I will tell you what I would do with a 1g or higher constant acceleration spaceship. 1. Put probes on every world in the solar system that we know about. Recieve video feed and download it and return it back to Earth upon completion. 2. Put a sub on Europa to explore it's rumored ocean beneath the ice. My gut tells me that it is probably just a bunch of watery lakes and not all over. 3. Nuke Mars... put explosion on video feed for later Earth entertainment consumption. Less for science and more just because I have the power to do silly things and will. 4. Explode a nuke in deep space for same reason. 5. Find out how many nukes it takes to blow up a large asteroid rather than just blow it off course. Answer: A lot. Real reason I'm doing this: Besides the awesome nuclear video clips, I will be reducing mankind's nuclear stockpile in the name of entertainment.

Thank you, your real life experiences with cats will prove invaluable to my worldbuilding. Regarding eyes, I was more likely just to use round pupils like lions have (more color variety though). I figure if little cat eyes were advantageous for big cats... they would be equipped with them. Animals are built quite logically to be optimized for whatever they do. Cat eyes are ideal given their high jumping feets, whereas bigger cats hardly ever jump as high by comparison since it would hurt if they did. So in conclusion, a humanoid cannot jump like a cat in 1g, so pure cat eyes are not an advantage, although having round ones with full color vision and night vision mode could prove useful. With the handicap that they are shortsighted since I don't want them to ovetpowered with my worldbuilding. So cat hearing will be a boon, especially in low light situations. Regarding eyesight, I know in darkness they can see quite well due to the 'inner mirrors' their eyes have behind them. Combined with sound location they no doubt could find prey or companions in the low light conditions with ease. Ironically, humanoid cats are not built as killing machines by any measure, any more than human bodies are, what they are naturally built for thanks to greater range of hearing and scent is detection of other life forms. Which means they make excellent scouts and whatever work requires stalking other living things, whether for killing and eating or simply search and rescue or curiousity.

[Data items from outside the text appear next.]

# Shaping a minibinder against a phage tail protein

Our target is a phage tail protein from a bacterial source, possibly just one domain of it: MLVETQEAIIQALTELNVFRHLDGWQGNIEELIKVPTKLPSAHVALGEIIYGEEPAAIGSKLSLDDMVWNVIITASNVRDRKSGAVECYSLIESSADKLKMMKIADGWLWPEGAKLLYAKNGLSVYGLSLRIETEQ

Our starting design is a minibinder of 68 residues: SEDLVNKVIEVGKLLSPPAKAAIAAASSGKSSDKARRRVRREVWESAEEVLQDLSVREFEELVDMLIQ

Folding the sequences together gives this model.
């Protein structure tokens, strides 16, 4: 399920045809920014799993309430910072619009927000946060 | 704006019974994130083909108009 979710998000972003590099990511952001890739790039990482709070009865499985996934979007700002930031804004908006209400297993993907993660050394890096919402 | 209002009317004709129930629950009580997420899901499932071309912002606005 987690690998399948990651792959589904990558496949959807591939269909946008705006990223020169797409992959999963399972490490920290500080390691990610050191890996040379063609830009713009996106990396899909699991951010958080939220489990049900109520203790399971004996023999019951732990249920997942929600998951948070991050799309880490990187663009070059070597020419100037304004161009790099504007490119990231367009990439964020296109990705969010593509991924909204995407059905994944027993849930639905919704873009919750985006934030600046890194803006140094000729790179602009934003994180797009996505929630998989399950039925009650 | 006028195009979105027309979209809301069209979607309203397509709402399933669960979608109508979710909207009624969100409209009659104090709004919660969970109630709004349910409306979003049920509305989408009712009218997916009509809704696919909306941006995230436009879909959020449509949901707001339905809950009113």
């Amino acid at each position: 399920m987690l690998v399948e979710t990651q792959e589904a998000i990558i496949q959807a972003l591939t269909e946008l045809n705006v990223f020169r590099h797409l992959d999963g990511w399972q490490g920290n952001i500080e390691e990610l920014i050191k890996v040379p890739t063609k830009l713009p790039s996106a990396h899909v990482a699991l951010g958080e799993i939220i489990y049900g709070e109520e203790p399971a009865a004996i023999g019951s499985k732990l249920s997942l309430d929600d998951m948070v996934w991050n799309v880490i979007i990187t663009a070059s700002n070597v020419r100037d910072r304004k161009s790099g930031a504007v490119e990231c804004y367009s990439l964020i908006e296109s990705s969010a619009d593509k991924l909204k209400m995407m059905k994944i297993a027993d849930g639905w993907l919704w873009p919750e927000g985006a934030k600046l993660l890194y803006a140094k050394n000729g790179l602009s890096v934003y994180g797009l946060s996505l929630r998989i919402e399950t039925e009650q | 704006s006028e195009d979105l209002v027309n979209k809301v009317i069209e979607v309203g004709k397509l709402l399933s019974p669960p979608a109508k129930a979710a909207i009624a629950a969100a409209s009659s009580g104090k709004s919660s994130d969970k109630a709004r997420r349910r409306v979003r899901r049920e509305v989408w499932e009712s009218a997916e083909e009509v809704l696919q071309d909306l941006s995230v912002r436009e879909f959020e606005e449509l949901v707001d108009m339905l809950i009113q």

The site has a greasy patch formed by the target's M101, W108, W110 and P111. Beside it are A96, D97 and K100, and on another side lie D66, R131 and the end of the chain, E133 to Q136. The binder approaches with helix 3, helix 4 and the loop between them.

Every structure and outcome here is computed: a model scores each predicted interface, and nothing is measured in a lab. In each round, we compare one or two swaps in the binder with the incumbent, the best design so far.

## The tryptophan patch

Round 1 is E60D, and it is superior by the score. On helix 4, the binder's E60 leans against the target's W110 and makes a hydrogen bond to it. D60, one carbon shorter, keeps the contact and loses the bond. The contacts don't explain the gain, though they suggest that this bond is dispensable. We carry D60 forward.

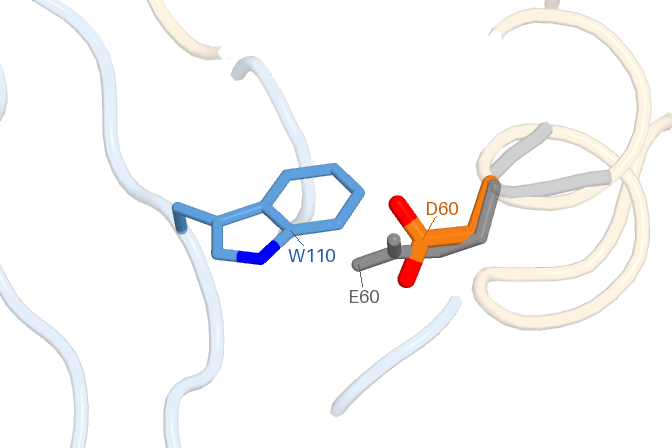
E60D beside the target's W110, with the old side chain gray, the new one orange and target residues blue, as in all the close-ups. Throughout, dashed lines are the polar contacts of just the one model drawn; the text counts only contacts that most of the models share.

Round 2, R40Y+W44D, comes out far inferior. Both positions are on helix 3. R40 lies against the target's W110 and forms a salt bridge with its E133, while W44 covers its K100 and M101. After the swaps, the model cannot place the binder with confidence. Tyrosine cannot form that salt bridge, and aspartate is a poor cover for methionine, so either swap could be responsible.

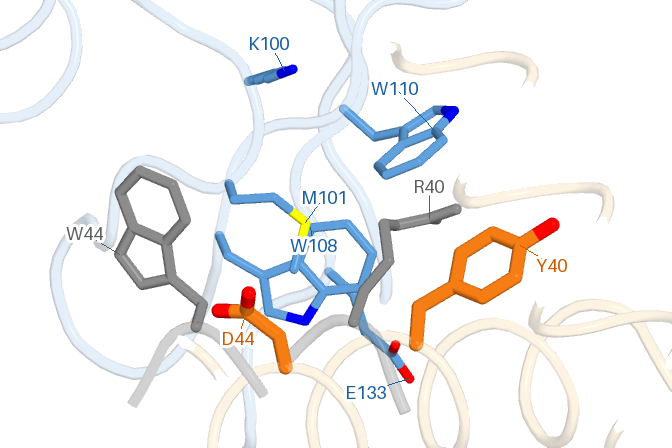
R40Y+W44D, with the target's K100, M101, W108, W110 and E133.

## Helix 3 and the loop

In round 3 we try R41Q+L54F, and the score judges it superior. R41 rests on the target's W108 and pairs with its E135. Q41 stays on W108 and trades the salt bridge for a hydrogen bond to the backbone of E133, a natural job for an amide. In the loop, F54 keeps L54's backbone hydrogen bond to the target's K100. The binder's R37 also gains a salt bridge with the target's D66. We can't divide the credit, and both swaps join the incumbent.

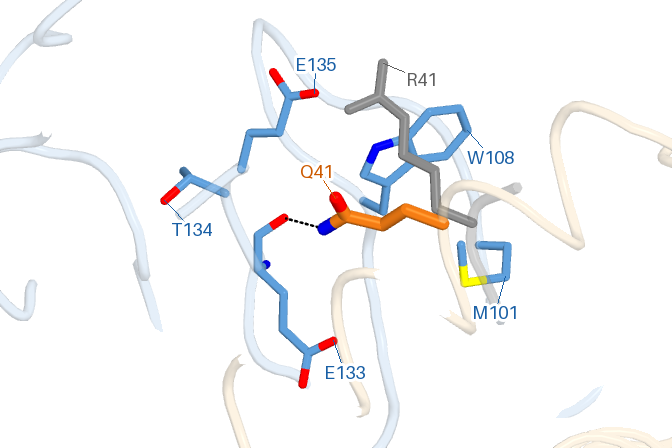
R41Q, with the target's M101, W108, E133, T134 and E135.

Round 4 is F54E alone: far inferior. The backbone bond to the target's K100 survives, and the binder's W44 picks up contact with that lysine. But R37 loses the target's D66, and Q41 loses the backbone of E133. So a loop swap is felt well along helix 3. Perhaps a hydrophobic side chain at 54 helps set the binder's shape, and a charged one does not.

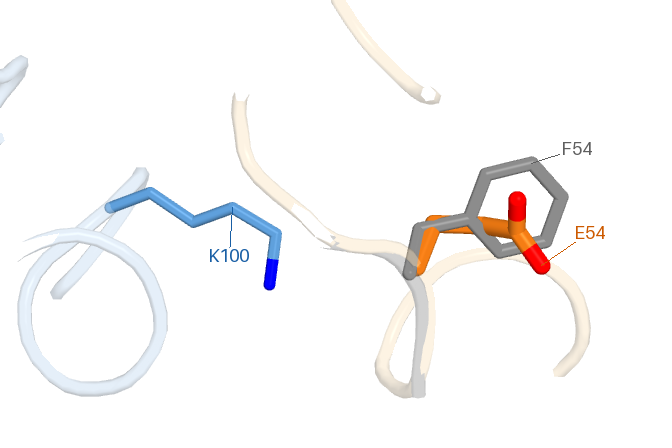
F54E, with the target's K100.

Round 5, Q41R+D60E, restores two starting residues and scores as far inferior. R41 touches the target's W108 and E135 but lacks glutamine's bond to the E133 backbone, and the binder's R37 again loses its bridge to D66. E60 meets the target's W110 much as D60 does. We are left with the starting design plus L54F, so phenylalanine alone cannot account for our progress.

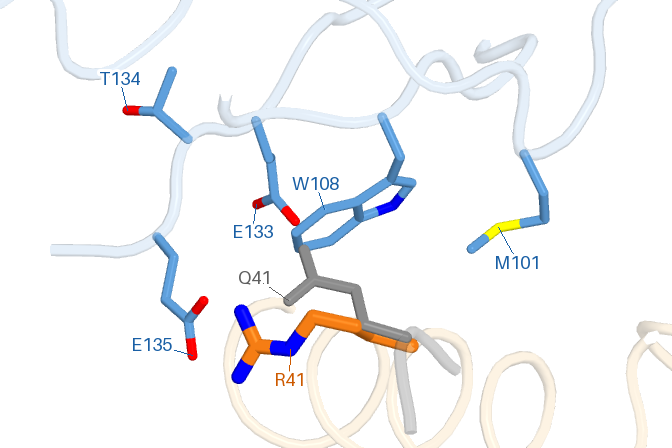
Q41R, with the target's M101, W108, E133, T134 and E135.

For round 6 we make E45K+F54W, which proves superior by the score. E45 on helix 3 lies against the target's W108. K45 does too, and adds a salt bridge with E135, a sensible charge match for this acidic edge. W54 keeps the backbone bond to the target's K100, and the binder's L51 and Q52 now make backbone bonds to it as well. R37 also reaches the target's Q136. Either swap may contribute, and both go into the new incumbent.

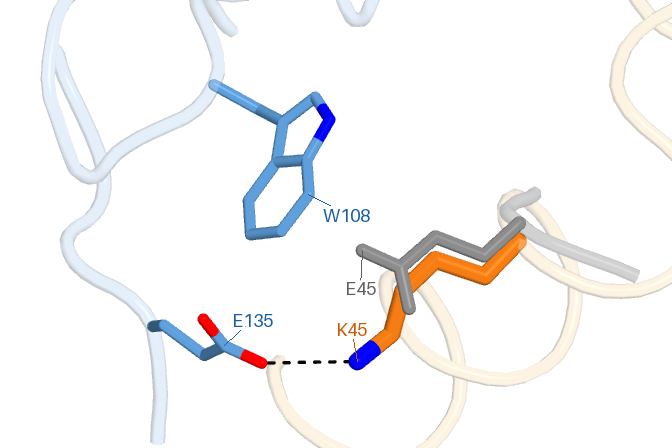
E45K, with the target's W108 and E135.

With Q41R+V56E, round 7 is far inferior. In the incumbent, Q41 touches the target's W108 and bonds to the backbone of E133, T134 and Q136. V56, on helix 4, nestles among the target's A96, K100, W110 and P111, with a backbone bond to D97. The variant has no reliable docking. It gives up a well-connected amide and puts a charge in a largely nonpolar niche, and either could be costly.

Essentially why cat-people are anything but practical. And the inverse of what twain said is also true... a cat-man ruins the man. A cat's visual acuity is anywhere from 20/100 to 20/200, which means a cat has to be at 20 metres to see what an average human can see at 100 or 200 metres. Cats seem to be nearsighted, which means they cannot see far objects as well. The ability to see close objects would be well-suited for hunting and capturing prey. Which means anything past that blur of a figure. Cat hearing has more range, which also means some sounds are less distinct, while others are more so. And smell? Does a human really want scent that good LOL? That includes knowimg WAYY more about people around you that you may or may NOT wanna know. Like: That person did number 2 not long ago, that person ate mexican food earlier, and I know what that person did earlier. You literally have to cherrypick the abilities you want while leaving out others.